Always launched with much fan fair and a long guest list of celebrities and media people. The Nigerian startup ecosystem may be already partying too much, like it's 1999. Except for the biggest media companies and some fast cash burning big ecommerce sites, I doubt if any of the startups have much revenue or even profits to be dropping these launch parties. Yeah, launch parties and events, By "launch" being pre-revenue, pre-sales and sometimes even pre-product.
I'm sure it's nice to mix business and partying like Jordan Belfort even before the first sales start coming in. And I am open to the claims that these PR events are essential for press coverage and early realeases. For example, SlotMobileApp that launched recently, is already at the top of high traffic Nigerian ecommerce sites. But What's the main difference between them and Huntella Gadgets, a similar site that has been around for a while and which in a sustainable way acquire much of it's business through social media and search traffic. Which of the two is profitable and which will outlive the other?
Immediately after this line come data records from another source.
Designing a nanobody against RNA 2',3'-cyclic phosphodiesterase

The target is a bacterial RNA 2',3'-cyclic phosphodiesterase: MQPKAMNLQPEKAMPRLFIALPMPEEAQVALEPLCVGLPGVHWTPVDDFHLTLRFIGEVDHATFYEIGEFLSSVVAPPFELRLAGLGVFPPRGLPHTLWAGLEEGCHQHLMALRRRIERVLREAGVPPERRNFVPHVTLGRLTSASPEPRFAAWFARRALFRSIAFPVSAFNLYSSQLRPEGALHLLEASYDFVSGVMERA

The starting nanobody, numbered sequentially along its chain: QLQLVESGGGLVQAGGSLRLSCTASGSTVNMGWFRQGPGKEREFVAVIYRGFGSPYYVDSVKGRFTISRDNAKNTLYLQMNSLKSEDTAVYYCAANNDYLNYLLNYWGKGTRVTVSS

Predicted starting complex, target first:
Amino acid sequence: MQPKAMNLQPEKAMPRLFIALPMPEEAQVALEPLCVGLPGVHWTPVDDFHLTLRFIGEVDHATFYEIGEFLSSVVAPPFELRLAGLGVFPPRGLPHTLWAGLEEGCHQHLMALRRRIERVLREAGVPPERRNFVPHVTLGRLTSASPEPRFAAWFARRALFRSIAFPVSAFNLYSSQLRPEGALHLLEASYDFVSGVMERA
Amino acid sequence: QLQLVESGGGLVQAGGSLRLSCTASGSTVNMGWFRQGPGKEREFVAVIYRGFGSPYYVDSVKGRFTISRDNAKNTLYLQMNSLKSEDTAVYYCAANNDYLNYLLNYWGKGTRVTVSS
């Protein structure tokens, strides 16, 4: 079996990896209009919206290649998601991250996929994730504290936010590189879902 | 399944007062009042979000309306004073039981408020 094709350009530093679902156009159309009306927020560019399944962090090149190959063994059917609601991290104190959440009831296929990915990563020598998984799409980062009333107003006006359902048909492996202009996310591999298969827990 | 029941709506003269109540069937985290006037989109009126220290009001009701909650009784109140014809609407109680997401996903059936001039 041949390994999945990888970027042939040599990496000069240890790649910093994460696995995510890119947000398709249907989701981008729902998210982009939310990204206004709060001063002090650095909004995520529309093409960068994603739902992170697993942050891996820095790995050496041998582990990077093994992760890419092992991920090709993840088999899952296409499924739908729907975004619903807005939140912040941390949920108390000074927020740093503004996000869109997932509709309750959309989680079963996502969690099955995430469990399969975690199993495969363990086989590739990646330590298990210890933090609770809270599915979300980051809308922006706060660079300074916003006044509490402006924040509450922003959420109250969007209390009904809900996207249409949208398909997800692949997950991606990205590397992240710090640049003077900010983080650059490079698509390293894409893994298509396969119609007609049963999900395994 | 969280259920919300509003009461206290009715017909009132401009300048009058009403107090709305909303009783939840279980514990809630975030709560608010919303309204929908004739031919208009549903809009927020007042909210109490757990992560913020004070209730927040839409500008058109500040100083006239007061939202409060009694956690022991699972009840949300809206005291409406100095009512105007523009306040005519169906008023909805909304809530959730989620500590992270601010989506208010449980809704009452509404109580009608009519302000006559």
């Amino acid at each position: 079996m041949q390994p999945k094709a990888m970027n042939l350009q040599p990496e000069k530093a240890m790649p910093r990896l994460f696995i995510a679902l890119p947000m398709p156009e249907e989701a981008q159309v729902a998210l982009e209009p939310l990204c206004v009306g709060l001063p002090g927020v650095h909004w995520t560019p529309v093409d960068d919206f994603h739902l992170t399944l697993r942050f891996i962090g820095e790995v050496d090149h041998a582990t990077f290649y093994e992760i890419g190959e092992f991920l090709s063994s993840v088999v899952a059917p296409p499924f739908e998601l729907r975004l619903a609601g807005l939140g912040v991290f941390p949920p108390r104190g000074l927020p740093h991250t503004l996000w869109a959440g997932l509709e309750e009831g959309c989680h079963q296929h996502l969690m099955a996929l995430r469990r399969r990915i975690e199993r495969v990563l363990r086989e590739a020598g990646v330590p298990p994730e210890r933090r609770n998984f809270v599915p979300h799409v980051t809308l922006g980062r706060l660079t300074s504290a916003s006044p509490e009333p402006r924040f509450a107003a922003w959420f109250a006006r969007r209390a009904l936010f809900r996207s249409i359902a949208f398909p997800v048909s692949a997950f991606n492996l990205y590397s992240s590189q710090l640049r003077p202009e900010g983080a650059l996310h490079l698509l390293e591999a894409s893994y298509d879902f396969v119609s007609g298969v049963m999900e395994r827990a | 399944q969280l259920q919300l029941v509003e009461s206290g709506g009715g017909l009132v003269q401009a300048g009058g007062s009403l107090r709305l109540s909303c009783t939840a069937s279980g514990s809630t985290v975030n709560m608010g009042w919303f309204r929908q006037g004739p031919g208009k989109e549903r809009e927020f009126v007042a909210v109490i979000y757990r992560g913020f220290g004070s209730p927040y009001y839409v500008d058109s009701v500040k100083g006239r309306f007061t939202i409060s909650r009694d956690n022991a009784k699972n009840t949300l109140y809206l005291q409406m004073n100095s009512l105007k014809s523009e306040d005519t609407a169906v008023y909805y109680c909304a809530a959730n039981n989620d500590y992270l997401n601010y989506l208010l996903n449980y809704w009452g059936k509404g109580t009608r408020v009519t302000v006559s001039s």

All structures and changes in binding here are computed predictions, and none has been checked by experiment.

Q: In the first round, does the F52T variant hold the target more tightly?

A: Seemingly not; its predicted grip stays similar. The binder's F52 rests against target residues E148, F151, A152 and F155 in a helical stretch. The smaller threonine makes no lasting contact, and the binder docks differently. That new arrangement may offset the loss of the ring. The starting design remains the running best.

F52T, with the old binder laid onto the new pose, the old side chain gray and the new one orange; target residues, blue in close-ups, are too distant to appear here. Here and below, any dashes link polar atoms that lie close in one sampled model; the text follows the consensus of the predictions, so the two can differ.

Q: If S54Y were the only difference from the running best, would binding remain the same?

Think of Nigerian music apps that sponsor weekly events with big name celebrities, Are they profitable or will they run out of cash? This is all debatable.
Noise isn't always performance. just take a look at SHOPA. The fast growing $11 million venture funded ecommerce startup that just closed it does after a high profile party attended by models and clebrities and then follow-up campaigns featuring the same class.
Seems we have forgotten the importance of Organic growth. We have no retrospect of how Startups like Instagram and even Facebook and Google got to where they are. They grew by lowering their costs of acquiring new users. Sometimes that cost is brought down to zero with their viral marketing.
Seriously, if you have to pay celebrities to acquire new users (and you are not even an entertainment company) how long will you be in business without again raising a lot of money to keep paying these celebrities and again and again till the funding surpasses your actual business or we hit a funding crunch and you are out of business.
Lastly, I forget where I saw this quote, but the saying goes like this "If you wanna survive in business, be a cockroach." I know investment is good in a booming market to grab as much market share and as quickly as you could, but being wasteful is equally bad and can kick you out of the market.